A genética não determina tudo (o treino e o esforço devem ser considerados), mas é capaz de ser um fator importante, principalmente em esportes de alto nível, com atletas competitivos e no mesmo nível. Qualquer melhora e pequena diferença pode ser muito significativa.
Esforço, treino… o que faz de um atleta um verdadeiro campeão olímpico? “Na verdade, há uma interação entre esforço, treino, preparo mental e aptidão para aquele tipo de exercício, que é influenciado diretamente pela genética”, explica o geneticista Dr. Marcelo Sady, Pós-Doutor em Genética e diretor geral da Multigene. E acredite, o conhecimento da genética pode levar a melhores resultados. Abaixo, conversamos com o especialista, e também com a médica nutróloga Dra. Marcella Garcez (professora e diretora da Associação Brasileira de Nutrologia), para detalhar melhor a influência genética que corre nas veias dos campeões:
O desempenho dos atletas olímpicos nas competições esportivas é resultado apenas de esforço e treino? Ou a genética também influencia na performance esportiva?
Dr. Marcelo Sady: Há uma interação entre esses fatores, o que vai levar a melhores resultados. E depende muito da modalidade. Em algumas, a influência genética é bem maior do que em outras. Mas o fato é que existem genes que estão associados a maior aptidão para exercício de força e velocidade, e outros para endurance (resistência, longa duração). Por exemplo, pouco antes das Olimpíadas de 2016 foi publicado um artigo que trabalhou com os melhores corredores de 100, 200 e 400 metros de 10 países diferentes, incluindo Estados Unidos, Canadá e Brasil. Eles verificaram com relação à corrida de 100 metros que a genética não influenciou. Mas para a corrida de 200 e 400 metros, aqueles indivíduos portadores de alelos que levavam a maior aptidão para exercício de força e velocidade apresentaram os melhores tempos. Na corrida de 400 metros, apenas os indivíduos que eram portadores de alelos que levavam a maior aptidão para exercícios de força e velocidade conseguiram se classificar para as Olimpíadas. Segundo os autores, a genética pode fazer a diferença entre um pódio olímpico e um recorde, já que esses atletas têm nível alto de treinamento, além do acompanhamento psicológico e nutricional.

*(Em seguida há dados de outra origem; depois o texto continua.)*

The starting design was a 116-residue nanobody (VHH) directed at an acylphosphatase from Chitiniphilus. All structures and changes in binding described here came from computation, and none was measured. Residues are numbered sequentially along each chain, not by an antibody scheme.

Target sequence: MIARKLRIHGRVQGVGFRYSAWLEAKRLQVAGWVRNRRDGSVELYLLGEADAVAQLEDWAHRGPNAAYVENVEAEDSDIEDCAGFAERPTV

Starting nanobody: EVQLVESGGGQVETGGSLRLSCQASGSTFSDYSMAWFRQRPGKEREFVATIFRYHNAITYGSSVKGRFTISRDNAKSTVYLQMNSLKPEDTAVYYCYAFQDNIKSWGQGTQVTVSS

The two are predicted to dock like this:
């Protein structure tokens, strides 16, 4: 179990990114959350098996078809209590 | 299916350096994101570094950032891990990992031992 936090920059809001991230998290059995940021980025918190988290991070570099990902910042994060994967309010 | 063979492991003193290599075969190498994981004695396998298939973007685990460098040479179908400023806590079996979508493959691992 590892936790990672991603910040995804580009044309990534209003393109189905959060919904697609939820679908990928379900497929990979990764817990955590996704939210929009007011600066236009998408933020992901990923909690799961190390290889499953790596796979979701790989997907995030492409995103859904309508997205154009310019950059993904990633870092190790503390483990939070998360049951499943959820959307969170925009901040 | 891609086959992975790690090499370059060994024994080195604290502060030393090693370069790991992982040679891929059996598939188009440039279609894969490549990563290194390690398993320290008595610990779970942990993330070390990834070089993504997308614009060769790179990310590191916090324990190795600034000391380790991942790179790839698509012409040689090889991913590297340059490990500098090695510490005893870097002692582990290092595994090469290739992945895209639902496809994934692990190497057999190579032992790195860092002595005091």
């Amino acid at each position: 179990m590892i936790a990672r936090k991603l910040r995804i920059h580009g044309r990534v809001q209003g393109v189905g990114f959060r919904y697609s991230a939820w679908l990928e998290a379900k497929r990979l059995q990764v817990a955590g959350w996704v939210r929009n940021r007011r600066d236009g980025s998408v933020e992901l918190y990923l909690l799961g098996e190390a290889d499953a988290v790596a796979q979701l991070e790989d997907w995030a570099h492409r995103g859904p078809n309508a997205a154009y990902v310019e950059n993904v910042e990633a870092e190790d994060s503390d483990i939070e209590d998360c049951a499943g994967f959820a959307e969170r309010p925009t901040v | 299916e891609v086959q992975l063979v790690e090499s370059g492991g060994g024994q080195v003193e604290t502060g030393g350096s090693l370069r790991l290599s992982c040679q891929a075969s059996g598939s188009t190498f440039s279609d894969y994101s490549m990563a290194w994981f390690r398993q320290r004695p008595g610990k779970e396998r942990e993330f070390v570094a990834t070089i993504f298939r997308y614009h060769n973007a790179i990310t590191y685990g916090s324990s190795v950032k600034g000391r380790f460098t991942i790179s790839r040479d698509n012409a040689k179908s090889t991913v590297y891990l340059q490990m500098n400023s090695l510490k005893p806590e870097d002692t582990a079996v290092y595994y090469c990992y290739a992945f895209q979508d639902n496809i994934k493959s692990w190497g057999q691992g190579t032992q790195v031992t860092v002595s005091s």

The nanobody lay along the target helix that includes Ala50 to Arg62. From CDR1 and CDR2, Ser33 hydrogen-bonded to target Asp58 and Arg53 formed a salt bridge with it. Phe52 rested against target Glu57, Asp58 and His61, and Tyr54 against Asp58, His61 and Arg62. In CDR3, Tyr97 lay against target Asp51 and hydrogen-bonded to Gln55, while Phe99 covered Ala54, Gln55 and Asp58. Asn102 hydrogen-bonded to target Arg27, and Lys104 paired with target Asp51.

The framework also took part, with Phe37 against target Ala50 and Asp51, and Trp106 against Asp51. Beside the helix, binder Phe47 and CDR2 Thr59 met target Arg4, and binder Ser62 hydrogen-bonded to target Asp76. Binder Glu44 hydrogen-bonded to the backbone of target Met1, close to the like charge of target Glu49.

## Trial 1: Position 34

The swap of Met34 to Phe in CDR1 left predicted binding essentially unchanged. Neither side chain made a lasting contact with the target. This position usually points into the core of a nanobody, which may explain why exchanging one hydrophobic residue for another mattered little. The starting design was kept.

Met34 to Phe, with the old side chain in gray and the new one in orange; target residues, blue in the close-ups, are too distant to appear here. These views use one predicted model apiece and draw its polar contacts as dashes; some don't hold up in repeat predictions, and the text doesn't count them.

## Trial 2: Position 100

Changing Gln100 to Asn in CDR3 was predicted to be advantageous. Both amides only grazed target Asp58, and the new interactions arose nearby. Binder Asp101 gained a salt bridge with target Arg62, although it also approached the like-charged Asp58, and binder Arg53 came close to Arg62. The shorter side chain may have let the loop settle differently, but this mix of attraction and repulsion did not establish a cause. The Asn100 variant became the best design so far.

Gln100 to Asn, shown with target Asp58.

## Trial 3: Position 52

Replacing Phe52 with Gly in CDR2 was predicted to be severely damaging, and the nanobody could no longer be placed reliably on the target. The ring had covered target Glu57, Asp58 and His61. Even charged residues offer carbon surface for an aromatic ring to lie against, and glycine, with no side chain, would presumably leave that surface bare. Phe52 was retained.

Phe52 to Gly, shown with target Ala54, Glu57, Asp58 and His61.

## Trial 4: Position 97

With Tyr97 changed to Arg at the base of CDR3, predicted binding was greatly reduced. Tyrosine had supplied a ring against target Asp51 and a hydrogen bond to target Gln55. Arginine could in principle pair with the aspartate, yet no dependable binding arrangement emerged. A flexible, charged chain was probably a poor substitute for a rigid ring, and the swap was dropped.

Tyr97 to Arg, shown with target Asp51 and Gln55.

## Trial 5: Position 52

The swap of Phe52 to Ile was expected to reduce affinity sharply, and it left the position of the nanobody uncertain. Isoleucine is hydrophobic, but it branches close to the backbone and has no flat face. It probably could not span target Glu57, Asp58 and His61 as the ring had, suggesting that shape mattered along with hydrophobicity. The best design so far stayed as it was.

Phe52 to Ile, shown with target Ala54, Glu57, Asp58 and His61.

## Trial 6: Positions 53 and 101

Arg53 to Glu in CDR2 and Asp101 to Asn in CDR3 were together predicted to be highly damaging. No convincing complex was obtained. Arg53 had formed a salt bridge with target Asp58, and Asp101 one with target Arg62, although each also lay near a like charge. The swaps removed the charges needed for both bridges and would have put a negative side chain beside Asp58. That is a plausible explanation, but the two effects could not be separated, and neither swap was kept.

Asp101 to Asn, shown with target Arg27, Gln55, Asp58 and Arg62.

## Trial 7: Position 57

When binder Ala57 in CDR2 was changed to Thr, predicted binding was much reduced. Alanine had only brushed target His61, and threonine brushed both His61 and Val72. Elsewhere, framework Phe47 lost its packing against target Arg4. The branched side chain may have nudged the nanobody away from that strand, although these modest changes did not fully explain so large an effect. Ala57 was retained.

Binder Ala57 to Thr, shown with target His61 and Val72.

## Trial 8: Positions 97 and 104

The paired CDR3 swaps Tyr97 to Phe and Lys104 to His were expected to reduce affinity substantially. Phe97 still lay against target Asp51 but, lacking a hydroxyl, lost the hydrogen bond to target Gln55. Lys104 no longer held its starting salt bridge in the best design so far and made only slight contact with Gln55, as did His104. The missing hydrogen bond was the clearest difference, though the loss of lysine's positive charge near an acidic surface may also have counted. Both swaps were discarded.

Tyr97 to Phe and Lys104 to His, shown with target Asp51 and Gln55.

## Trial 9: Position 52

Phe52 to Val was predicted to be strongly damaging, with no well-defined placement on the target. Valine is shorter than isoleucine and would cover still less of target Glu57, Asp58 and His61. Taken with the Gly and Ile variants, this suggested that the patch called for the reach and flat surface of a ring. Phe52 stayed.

De que forma a genética pode melhorar o desempenho dos atletas olímpicos? (Aumenta a força, a resistência e a agilidade?)
Dr. Marcelo Sady: Foi feito um estudo no Brasil em 2013 na Unifesp com um time de basquete e havia um jogador, que jogava mais no garrafão e vivia apresentando lesões. Nessa posição (no garrafão) é um lugar em que se precisa de mais força, impulsão e velocidade. Quando fizeram a análise dos genes, verificaram que ele tinha maior aptidão para o exercício de endurance. Então, eles utilizaram essa informação genética para modificar o treinamento do atleta. Por exemplo, ele passou a levantar menos peso, com um número maior de repetições, e isso ajudou a diminuir o número de lesões. E houve uma mudança tática também e ele passou a sair mais do garrafão e correr mais. Como o atleta apresentou uma maior aptidão para exercício de endurance, a ideia era que ele corresse mais que os oponentes, para depois disso aproveitar para melhorar os resultados. E foi exatamente o que aconteceu: ele melhorou a maneira de jogar e os resultados dele. Então, essa informação genética serve para isso: adequar o treinamento e minimizar o risco de lesões. Depender de vários aspectos, como esforço e treino, que são fundamentais; não é só a genética. Mas ela pode fazer a diferença e mostrar qual o melhor tipo de treinamento para aquele indivíduo, se ele vai se recuperar mais rápido, em 24, 48 ou 72 horas. Se o atleta precisa de 72 horas para se recuperar, não adianta pedir para ele voltar no dia seguinte para continuar o treino. Ele precisa de um tempo maior para se recuperar. Então a genética vai ajudar a adequar isso.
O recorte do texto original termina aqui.